楼上一个喜欢做珍珠绣的大姐还问过她要不要合作,利用晚上的时间再做点手工类的副业。
赚钱,攒钱,去宁市找厉桐,住进虹心家园给蓝月治病,再次变成了她心里那个明亮又饱满的憧憬,给她全身又充满了干劲儿和能量。
整个白天都很顺利,小时工的雇主对她也很满意,五点下班时还给了她一袋糖炒栗子,让她带回去给孩子吃。
石蕊回到租房的地方,楼上大姐站在栏杆处招手:“石蕊,快来。”
大姐说新接了一个活儿,要做四副大尺寸珍珠绣。
“我一个人肯定做不完,分一单给你,每天晚上做两个小时,怎么样?”大姐问她。
说是珍珠绣,其实用的是彩色玻璃米珠,布面和她以前做过的十字绣是一样的。
石蕊迟疑道:“要是做不完怎么办?”
“你手那么巧,熟练两天肯定速度就上来了,绝对做得完。”大姐对她很有信心。
“我跟你说,这个单子钱给的痛快,价也高,能给你这个数。”大姐竖起三根手指。
每天晚上绣两三个小时,一个月能赚到三千,对石蕊来说是太划算了。
总归她晚上陪蓝月那几个小时如果什么也不做,就是纯纯浪费。
她点点头,从大姐房间里拿回一大张米格布,还有几大袋彩色玻璃米珠和一些工具。
刚把东西放好,房门嘭嘭被敲响。
应该是孟巍送蓝月回来了,她兴冲冲打开门,正想告诉孟巍自已又找到一个好活计。
没想到迎面而来的却是一记耳光,重重挥向她的左脸。
跌坐在地上时,她脑子里嗡嗡作响,眼前一阵发黑,根本没反应过来发生了什么。
脸颊伏在地面上,大约十几秒后,冰凉的触感才让她大脑清醒了一些。
她听到一个尖利的女声,如同毒刺一般钻进她的耳朵。
“……贱货,不要脸……躲在镇上吃香喝辣,不孝顺老人……不守妇道的贱货……”
石蕊眼睛里露出惊恐,这是她婆婆的声音。
接着就听她公公常年嗓子卡痰的声音道:“丢人现眼!收拾东西,走!”
石蕊勉强坐起来,看到公公和婆婆抱着手臂站在门口,居高临下看着她,眼神如同看一坨脏污垃圾。
石蕊张了张口,那声“爸妈”却怎么也喊不出来。
结婚这些年,她被这老两口不知道打骂过多少次,几乎都快麻木了。
如今在镇上“自由”了半年,都快忘了这两个人的存在。
可是他们一出现,埋藏在她心里那些恐惧就一股脑淹没了她,让她几乎不敢动弹。
“……当初你说来镇上赚钱,帮我儿子分担,我们也答应让你出来了,你这个贱货!你就是这么糟蹋我们的脸面?啊?”

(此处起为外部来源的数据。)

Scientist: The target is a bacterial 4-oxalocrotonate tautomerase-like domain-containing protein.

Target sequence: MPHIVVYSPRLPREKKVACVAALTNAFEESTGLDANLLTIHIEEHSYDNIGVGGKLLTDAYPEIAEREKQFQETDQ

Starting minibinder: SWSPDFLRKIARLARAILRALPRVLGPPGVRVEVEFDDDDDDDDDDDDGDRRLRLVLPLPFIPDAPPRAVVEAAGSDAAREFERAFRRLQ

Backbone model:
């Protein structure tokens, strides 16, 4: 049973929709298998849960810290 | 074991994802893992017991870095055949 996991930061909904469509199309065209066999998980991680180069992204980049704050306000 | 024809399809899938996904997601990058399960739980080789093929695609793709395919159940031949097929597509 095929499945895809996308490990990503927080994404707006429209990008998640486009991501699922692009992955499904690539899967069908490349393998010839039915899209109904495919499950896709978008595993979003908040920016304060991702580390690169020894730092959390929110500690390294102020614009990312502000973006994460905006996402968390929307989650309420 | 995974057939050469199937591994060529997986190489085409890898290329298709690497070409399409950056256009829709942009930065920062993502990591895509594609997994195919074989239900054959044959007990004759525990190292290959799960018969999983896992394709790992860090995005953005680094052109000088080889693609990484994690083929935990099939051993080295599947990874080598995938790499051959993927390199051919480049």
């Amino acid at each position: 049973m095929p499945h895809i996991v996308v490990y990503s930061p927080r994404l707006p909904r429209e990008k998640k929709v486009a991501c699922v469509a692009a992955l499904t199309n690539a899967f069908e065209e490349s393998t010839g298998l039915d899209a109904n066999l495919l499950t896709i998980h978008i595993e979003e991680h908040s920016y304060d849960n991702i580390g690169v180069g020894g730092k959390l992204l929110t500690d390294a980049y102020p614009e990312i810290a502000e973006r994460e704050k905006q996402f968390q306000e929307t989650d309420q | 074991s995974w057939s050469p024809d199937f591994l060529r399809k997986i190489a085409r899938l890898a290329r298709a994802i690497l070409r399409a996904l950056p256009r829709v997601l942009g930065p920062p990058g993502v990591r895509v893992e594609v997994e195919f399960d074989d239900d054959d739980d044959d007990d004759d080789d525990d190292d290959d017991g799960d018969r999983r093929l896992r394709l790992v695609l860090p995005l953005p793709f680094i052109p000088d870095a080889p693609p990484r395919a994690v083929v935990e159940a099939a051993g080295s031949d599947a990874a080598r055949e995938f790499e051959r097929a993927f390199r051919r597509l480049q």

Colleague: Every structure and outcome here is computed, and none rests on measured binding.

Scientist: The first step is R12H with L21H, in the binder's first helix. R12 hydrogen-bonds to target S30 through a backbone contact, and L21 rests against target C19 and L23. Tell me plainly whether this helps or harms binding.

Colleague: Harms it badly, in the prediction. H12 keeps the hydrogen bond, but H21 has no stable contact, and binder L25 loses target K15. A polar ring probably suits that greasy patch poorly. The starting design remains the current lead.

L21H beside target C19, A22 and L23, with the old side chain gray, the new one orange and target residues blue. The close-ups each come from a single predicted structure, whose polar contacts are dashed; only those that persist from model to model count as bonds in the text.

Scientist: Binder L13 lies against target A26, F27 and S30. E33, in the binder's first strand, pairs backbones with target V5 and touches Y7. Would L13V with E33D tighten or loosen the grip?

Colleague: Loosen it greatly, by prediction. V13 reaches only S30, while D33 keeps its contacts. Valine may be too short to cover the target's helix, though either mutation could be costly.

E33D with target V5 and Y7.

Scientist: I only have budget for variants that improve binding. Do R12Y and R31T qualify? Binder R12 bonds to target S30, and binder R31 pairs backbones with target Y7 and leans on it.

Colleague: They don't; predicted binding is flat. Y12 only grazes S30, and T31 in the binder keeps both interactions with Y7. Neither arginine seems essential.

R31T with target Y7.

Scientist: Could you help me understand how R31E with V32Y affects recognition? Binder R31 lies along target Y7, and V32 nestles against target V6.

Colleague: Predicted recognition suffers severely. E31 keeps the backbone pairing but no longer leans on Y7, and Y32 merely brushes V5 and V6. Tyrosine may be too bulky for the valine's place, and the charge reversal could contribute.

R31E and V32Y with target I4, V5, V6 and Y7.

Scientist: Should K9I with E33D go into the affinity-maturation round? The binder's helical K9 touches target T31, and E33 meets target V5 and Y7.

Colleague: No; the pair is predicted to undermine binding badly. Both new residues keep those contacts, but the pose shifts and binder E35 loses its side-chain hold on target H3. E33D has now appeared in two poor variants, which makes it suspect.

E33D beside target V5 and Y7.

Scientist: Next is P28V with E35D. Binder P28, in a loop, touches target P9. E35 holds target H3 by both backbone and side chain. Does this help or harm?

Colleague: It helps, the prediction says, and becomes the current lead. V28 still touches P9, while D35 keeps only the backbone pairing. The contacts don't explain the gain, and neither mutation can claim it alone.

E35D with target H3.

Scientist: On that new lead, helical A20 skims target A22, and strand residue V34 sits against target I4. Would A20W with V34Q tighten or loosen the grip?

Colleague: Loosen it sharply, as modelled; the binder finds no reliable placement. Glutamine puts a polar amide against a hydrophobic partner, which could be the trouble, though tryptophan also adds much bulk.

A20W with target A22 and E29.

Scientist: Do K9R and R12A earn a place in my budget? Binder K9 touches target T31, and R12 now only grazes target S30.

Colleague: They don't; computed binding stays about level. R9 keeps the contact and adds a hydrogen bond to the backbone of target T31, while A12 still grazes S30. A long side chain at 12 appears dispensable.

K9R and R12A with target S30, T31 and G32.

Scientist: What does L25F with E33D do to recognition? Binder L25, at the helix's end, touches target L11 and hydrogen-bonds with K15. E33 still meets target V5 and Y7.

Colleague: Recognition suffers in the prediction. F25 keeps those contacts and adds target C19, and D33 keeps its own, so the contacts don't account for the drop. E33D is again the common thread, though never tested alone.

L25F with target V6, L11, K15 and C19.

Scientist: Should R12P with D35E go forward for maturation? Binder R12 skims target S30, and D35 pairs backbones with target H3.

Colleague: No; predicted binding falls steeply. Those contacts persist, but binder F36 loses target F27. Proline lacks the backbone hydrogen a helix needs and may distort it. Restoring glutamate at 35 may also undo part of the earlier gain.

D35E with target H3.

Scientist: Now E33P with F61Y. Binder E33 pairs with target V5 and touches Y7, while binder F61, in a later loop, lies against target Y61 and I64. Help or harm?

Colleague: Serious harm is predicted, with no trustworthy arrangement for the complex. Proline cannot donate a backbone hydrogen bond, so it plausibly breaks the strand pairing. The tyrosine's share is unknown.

婆婆一声声的质问着,手指不停戳着石蕊的额头,几乎要在她头上戳出洞。
“我……”石蕊刚说出一个字,感觉嘴里一阵咸腥。
原来是刚刚那巴掌打的重,她口腔内部已经出血了。
“你什么?我就问你,蓝月的那丫头呢?你不是说死也不和孩子分开,孩子呢?”婆婆那双细长的吊梢眼里满满都是厌恶。
“蓝月她,去上学了。”石蕊轻声说。
“上学?学校都把她开除了,你当我们待在村里不知道啊!”婆婆大声反驳。
“那是个误会,蓝月……现在在别的学校……”石蕊解释道。
“丢死你十八辈祖宗的人了!别的学校?你拿什么送到别的学校?”婆婆忽然凑近她的脸,伸手捏住她的下巴。

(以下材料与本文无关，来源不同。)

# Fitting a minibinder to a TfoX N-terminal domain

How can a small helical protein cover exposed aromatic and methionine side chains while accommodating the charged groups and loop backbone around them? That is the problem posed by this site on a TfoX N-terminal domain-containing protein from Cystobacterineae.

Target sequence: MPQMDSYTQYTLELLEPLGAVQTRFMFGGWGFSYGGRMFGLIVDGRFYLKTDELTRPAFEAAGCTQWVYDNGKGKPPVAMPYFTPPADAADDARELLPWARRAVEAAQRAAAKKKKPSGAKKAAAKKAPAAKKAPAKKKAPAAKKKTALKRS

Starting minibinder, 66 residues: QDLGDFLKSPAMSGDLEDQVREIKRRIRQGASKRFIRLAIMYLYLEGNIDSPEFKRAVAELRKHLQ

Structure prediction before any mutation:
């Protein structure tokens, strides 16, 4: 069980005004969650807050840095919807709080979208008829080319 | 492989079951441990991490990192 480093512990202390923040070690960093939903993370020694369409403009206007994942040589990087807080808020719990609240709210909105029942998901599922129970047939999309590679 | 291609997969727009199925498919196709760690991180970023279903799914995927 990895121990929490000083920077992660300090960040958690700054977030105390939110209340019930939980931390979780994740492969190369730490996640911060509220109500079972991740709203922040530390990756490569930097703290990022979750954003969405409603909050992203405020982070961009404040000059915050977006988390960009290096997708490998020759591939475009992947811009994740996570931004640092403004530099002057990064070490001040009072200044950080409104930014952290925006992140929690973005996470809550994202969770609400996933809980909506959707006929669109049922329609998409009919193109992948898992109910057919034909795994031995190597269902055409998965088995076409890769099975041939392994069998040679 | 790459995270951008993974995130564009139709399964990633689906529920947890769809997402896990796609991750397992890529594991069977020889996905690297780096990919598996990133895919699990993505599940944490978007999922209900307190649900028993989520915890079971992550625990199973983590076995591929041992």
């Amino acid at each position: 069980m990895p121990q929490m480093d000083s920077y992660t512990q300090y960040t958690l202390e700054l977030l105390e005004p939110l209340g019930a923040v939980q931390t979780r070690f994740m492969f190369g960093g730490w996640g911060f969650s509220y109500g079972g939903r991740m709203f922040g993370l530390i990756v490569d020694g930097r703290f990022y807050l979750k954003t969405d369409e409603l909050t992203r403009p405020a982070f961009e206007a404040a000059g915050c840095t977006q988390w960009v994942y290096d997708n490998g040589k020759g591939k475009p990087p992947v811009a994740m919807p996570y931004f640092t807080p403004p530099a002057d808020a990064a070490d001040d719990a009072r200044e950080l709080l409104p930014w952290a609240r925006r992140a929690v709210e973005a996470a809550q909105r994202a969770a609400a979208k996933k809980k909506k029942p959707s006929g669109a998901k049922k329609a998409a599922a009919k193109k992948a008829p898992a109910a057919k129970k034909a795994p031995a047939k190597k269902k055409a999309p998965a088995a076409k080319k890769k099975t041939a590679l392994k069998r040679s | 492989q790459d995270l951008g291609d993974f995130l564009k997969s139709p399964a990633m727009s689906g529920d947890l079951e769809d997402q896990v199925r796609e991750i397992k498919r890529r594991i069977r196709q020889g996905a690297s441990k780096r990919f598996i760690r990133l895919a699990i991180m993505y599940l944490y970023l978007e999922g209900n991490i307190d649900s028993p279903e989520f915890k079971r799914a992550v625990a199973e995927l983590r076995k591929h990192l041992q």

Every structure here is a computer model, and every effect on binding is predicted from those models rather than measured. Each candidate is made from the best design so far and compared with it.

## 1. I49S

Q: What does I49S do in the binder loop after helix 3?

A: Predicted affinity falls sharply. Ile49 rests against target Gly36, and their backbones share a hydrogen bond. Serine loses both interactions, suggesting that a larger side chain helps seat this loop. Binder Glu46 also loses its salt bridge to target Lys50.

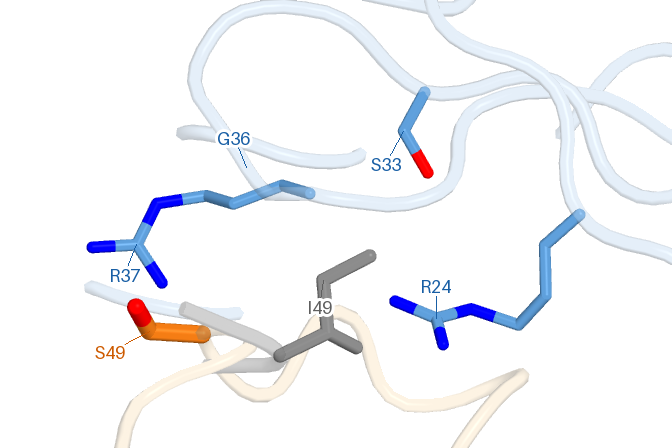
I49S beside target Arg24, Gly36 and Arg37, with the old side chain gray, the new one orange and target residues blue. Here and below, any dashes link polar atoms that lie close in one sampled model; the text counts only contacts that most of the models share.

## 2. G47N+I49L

“这半年没少给脸上花钱吧?难怪还能勾引到野男人,愿意替你看着傻子。”婆婆冷笑,忽然对着她的脸啐了一口。
石蕊脑子里轰的一声,她瞬间明白了。
“不是的,你们误会了……”石蕊顾不上抹掉脸上的口水,抓住婆婆的衣袖解释。
“你和我儿子还没离婚呢!”婆婆一脚踹开她,“勾三搭四不检点,你丢的是我们家的脸!”
公公在一旁不耐烦道:“把她带回去整治,啰嗦什么。”
石蕊哀求道:“我已经在赚钱了,我要带蓝月去看病的,我现在不能回去,求求你们……”
“由了你了!让你留在镇上,怕不是要再勾搭一串男人,我儿子还怎么活人?我们俩老的还怎么有脸见列祖列宗?”
公公一伸手抓住石蕊的胳膊就往外拖。
石蕊转身抱住床柱,她不能现在回村去。
公公是常年干重活的,虽然年过六旬但力气非常大,石蕊的胳膊被他抻得差点脱臼。
石蕊没坚持住身子一歪,刚刚放在床上还没来及收拾的玻璃米珠袋子被扫落在地上。
无数颗珠子喷涌而出,散落一地。
公公丝毫不停顿,抓着石蕊继续往出拖,像拖一袋面粉一样就把她拽到院子里。
她的身体在那些珠子上拖出一道痕迹,额头撞在门框上,肿起一个大包。
楼上已经回来的人都被惊动了,不少人趴在栏杆上往下看。
婆婆似乎深谙“先发制人”的道理,对着邻居们高声道:“这是我家媳妇,好吃懒做不守妇道,跑到镇上勾三搭四的,我们也不多打骂,现在就是想带她回家。”
邻居们面面相觑。
前些天有男人闯进来和石蕊发生冲突,最近有另一个男人每天来接送蓝月,邻居们大多都碰到过。
一时间,众人都没能搞清状况,没敢冒然出头阻拦。
石蕊被撞得昏昏沉沉,挣扎着呼救,声音有点飘忽:“我……我不能走,我还要……赚钱给孩子……救命……救救我,我不走……”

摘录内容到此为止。